BEGIN

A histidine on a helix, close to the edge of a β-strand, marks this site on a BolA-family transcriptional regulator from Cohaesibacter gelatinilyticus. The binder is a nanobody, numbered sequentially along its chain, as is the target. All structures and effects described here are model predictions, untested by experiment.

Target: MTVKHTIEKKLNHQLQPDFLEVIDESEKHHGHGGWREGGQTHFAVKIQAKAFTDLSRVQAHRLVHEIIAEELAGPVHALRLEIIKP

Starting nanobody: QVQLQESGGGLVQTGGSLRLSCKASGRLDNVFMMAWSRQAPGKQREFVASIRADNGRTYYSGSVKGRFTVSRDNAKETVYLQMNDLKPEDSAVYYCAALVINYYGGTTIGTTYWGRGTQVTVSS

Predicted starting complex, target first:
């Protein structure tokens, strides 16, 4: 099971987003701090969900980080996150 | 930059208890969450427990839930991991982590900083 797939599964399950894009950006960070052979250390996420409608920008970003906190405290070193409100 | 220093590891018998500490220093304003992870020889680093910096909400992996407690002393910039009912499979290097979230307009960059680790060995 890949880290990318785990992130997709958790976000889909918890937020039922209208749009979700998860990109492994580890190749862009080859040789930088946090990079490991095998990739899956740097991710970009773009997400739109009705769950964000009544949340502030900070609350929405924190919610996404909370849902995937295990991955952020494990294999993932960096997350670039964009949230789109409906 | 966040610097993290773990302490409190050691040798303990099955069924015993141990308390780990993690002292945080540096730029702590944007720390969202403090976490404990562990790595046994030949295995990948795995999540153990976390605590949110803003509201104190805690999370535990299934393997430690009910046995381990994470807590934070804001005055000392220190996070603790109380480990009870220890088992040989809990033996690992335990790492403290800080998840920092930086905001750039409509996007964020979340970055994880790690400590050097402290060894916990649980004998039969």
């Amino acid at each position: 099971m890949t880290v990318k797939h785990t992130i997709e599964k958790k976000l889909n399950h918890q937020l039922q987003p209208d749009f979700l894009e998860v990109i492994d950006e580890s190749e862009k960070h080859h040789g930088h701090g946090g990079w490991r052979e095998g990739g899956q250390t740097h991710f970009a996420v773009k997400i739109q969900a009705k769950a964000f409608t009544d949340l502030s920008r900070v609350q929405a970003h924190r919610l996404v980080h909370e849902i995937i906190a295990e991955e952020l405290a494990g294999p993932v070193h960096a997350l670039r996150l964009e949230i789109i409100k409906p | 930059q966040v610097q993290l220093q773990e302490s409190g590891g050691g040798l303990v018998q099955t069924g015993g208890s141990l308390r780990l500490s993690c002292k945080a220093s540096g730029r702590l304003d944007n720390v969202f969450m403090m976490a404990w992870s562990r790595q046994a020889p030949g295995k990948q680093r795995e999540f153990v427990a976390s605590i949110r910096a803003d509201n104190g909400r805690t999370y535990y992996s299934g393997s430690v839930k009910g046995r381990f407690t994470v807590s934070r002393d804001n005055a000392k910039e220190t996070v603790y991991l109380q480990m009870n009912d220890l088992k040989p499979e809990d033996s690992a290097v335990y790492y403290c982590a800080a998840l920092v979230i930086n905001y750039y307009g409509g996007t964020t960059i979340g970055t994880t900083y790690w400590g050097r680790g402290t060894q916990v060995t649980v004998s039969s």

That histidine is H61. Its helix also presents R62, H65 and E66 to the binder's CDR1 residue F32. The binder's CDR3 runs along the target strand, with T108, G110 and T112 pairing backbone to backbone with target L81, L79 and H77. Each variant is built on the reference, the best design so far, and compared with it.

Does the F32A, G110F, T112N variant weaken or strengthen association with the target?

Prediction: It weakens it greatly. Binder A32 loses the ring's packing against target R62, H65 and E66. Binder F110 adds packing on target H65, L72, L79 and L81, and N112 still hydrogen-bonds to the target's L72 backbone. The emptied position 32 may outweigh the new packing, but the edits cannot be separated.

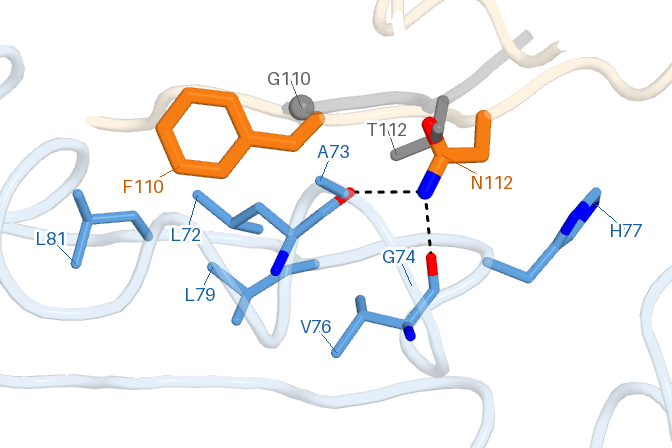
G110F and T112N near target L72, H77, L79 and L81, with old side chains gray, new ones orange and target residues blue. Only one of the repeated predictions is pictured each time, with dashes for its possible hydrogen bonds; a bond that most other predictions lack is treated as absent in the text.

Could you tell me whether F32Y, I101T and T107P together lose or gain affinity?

END

_What to produce_.
Using the material, show each line where the string "histidine" can be found.

_Exercise output_.
A histidine on a helix, close to the edge of a β-strand, marks this site on a BolA-family transcriptional regulator from Cohaesibacter gelatinilyticus. The binder is a nanobody, numbered sequentially along its chain, as is the target. All structures and effects described here are model predictions, untested by experiment.
That histidine is H61. Its helix also presents R62, H65 and E66 to the binder's CDR1 residue F32. The binder's CDR3 runs along the target strand, with T108, G110 and T112 pairing backbone to backbone with target L81, L79 and H77. Each variant is built on the reference, the best design so far, and compared with it.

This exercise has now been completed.